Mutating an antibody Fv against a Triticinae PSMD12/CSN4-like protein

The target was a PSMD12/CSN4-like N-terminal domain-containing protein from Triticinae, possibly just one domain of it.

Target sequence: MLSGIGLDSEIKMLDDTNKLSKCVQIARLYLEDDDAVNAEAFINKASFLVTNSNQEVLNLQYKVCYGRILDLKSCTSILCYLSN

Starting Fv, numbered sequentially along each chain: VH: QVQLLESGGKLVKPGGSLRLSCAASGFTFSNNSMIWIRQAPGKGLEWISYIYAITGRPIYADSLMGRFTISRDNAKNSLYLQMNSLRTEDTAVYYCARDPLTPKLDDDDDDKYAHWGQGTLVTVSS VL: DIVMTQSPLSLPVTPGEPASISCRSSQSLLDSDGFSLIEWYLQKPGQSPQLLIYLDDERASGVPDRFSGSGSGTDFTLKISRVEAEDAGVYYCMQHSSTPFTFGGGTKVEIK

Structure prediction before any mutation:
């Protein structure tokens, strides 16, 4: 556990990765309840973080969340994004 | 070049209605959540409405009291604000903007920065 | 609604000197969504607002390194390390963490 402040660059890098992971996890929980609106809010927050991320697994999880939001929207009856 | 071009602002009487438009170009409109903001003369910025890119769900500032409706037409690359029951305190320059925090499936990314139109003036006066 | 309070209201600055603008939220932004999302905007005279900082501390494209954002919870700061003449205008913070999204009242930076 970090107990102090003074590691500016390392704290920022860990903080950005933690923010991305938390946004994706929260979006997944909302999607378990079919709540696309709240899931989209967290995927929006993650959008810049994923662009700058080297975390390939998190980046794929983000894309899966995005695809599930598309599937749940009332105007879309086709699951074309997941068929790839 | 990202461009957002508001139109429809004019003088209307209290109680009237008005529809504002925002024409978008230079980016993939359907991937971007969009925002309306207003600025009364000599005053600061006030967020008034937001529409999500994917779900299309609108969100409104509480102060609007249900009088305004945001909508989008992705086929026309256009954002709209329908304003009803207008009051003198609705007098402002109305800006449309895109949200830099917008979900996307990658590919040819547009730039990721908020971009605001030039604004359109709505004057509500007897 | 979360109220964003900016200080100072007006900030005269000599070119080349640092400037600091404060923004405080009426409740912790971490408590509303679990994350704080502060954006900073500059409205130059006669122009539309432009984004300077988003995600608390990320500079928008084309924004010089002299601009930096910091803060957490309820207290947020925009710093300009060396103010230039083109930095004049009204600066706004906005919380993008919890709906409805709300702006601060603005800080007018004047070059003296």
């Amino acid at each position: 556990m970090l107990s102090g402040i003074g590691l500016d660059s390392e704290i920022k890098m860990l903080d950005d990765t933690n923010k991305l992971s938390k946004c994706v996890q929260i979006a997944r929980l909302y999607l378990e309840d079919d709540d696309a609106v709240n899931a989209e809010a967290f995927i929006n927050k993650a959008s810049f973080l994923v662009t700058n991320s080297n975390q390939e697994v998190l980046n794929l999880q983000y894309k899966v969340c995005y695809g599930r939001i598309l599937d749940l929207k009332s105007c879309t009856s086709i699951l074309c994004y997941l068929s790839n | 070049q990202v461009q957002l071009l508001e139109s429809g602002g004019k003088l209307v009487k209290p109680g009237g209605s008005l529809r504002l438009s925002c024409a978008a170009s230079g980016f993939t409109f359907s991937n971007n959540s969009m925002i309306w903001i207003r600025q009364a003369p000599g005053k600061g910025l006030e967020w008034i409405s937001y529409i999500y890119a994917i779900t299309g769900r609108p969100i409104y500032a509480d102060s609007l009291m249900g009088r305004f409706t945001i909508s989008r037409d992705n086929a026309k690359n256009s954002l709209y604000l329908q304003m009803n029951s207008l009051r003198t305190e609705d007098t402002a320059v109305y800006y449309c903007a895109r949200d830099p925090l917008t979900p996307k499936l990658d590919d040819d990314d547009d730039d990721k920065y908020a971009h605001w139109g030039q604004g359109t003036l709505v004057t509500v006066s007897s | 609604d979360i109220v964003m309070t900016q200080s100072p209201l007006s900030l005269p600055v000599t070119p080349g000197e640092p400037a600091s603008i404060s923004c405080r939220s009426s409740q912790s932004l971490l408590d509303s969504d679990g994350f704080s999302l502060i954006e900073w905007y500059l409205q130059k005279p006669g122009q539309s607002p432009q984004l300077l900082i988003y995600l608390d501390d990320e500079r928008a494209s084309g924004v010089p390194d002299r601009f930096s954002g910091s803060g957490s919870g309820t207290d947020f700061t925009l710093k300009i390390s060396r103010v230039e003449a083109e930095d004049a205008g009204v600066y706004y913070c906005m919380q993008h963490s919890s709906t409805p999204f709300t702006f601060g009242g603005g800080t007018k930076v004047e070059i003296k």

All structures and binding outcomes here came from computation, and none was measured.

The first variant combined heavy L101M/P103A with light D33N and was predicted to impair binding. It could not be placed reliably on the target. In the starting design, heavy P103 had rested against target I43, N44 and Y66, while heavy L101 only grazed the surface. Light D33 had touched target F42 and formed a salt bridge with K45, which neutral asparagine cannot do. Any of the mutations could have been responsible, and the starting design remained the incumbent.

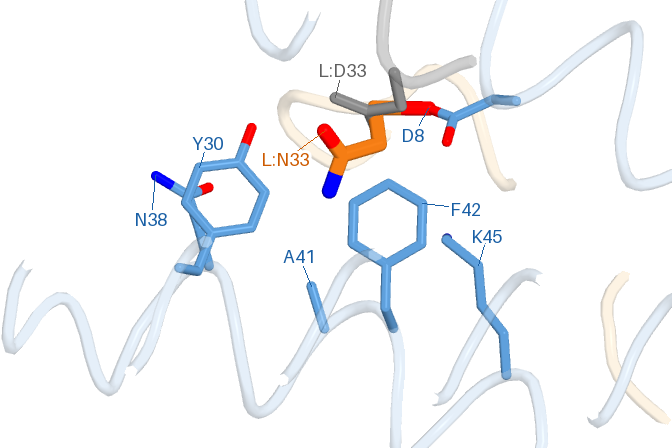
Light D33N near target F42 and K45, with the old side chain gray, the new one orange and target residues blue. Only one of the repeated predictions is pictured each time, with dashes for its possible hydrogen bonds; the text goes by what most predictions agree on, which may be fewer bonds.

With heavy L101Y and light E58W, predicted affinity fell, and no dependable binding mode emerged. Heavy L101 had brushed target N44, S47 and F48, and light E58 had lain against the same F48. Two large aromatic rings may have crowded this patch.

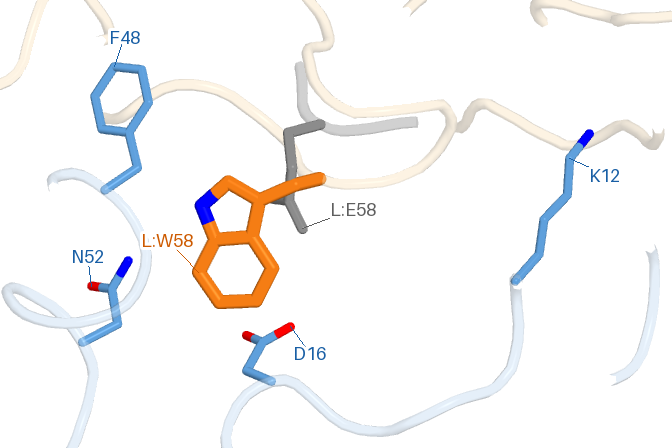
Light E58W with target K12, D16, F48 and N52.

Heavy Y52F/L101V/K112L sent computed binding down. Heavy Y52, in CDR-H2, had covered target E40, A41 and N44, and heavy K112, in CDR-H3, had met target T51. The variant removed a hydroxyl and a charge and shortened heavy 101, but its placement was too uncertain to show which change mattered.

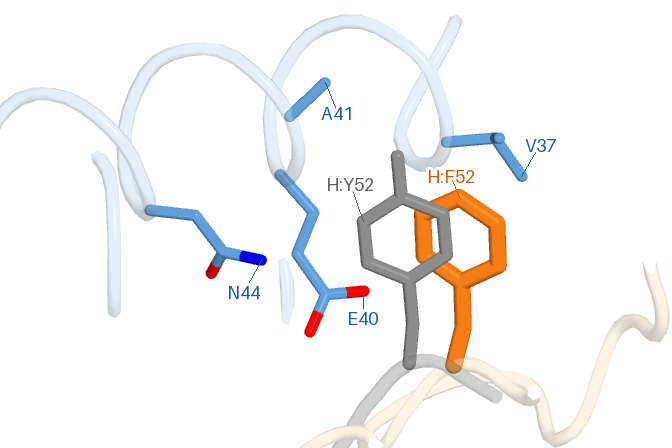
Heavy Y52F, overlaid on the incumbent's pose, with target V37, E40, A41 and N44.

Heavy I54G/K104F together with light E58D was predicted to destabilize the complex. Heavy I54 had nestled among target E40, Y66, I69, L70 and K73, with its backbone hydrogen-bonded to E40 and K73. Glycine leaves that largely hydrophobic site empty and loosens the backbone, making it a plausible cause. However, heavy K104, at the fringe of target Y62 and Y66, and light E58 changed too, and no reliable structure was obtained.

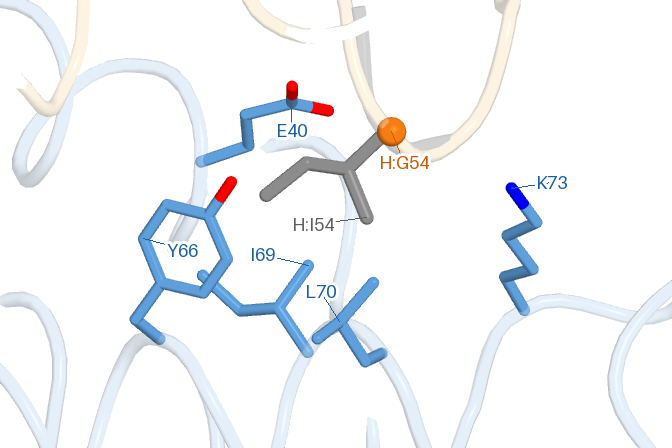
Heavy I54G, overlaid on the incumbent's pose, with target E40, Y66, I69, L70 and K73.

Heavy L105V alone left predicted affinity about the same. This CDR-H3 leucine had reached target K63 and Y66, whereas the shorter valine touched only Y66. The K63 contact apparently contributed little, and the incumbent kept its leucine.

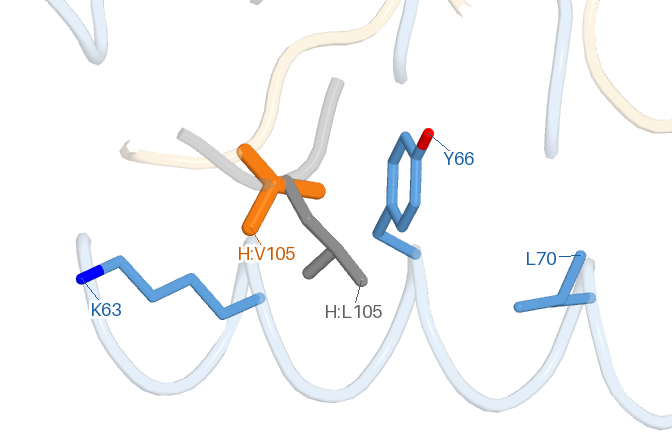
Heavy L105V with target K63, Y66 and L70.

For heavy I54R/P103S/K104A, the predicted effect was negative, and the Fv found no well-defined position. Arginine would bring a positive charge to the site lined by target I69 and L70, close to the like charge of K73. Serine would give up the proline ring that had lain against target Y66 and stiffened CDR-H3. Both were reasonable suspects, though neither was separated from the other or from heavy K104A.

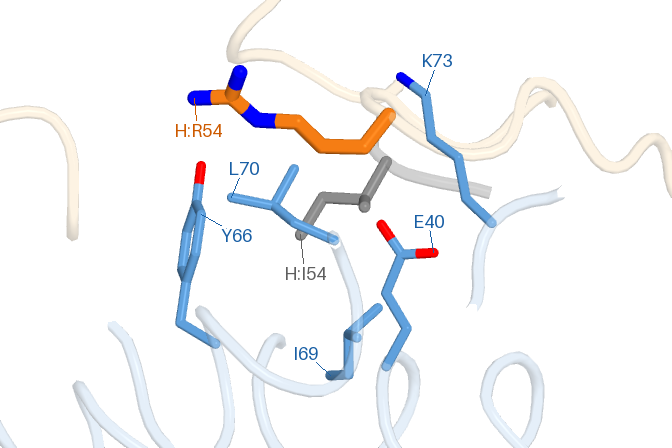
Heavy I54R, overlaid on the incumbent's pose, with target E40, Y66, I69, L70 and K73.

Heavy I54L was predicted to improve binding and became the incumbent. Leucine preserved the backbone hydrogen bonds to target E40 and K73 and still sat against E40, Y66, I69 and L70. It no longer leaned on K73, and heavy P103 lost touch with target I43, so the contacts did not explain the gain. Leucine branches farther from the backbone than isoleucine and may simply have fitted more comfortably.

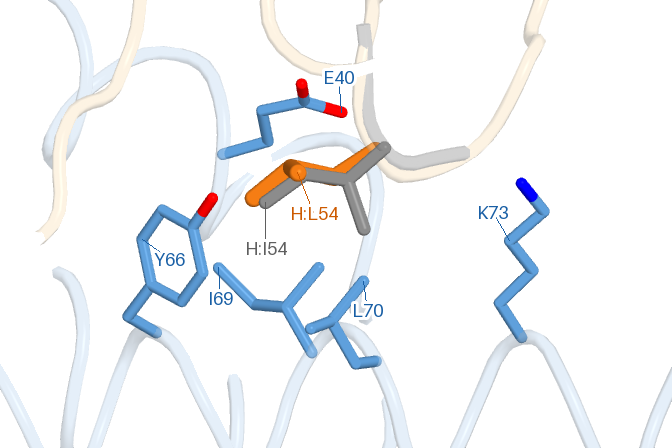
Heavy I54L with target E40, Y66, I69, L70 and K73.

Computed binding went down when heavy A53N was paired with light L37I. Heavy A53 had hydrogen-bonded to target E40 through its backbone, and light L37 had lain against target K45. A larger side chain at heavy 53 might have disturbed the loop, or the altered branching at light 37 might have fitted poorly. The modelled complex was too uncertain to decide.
——
* **PROBLEM DETAILS**
Lines of the listing above that hold the string "hydrogen" should each be copied.

* **OUTPUT BELOW**
Light D33N near target F42 and K45, with the old side chain gray, the new one orange and target residues blue. Only one of the repeated predictions is pictured each time, with dashes for its possible hydrogen bonds; the text goes by what most predictions agree on, which may be fewer bonds.
Heavy I54G/K104F together with light E58D was predicted to destabilize the complex. Heavy I54 had nestled among target E40, Y66, I69, L70 and K73, with its backbone hydrogen-bonded to E40 and K73. Glycine leaves that largely hydrophobic site empty and loosens the backbone, making it a plausible cause. However, heavy K104, at the fringe of target Y62 and Y66, and light E58 changed too, and no reliable structure was obtained.
Heavy I54L was predicted to improve binding and became the incumbent. Leucine preserved the backbone hydrogen bonds to target E40 and K73 and still sat against E40, Y66, I69 and L70. It no longer leaned on K73, and heavy P103 lost touch with target I43, so the contacts did not explain the gain. Leucine branches farther from the backbone than isoleucine and may simply have fitted more comfortably.
Computed binding went down when heavy A53N was paired with light L37I. Heavy A53 had hydrogen-bonded to target E40 through its backbone, and light L37 had lain against target K45. A larger side chain at heavy 53 might have disturbed the loop, or the altered branching at light 37 might have fitted poorly. The modelled complex was too uncertain to decide.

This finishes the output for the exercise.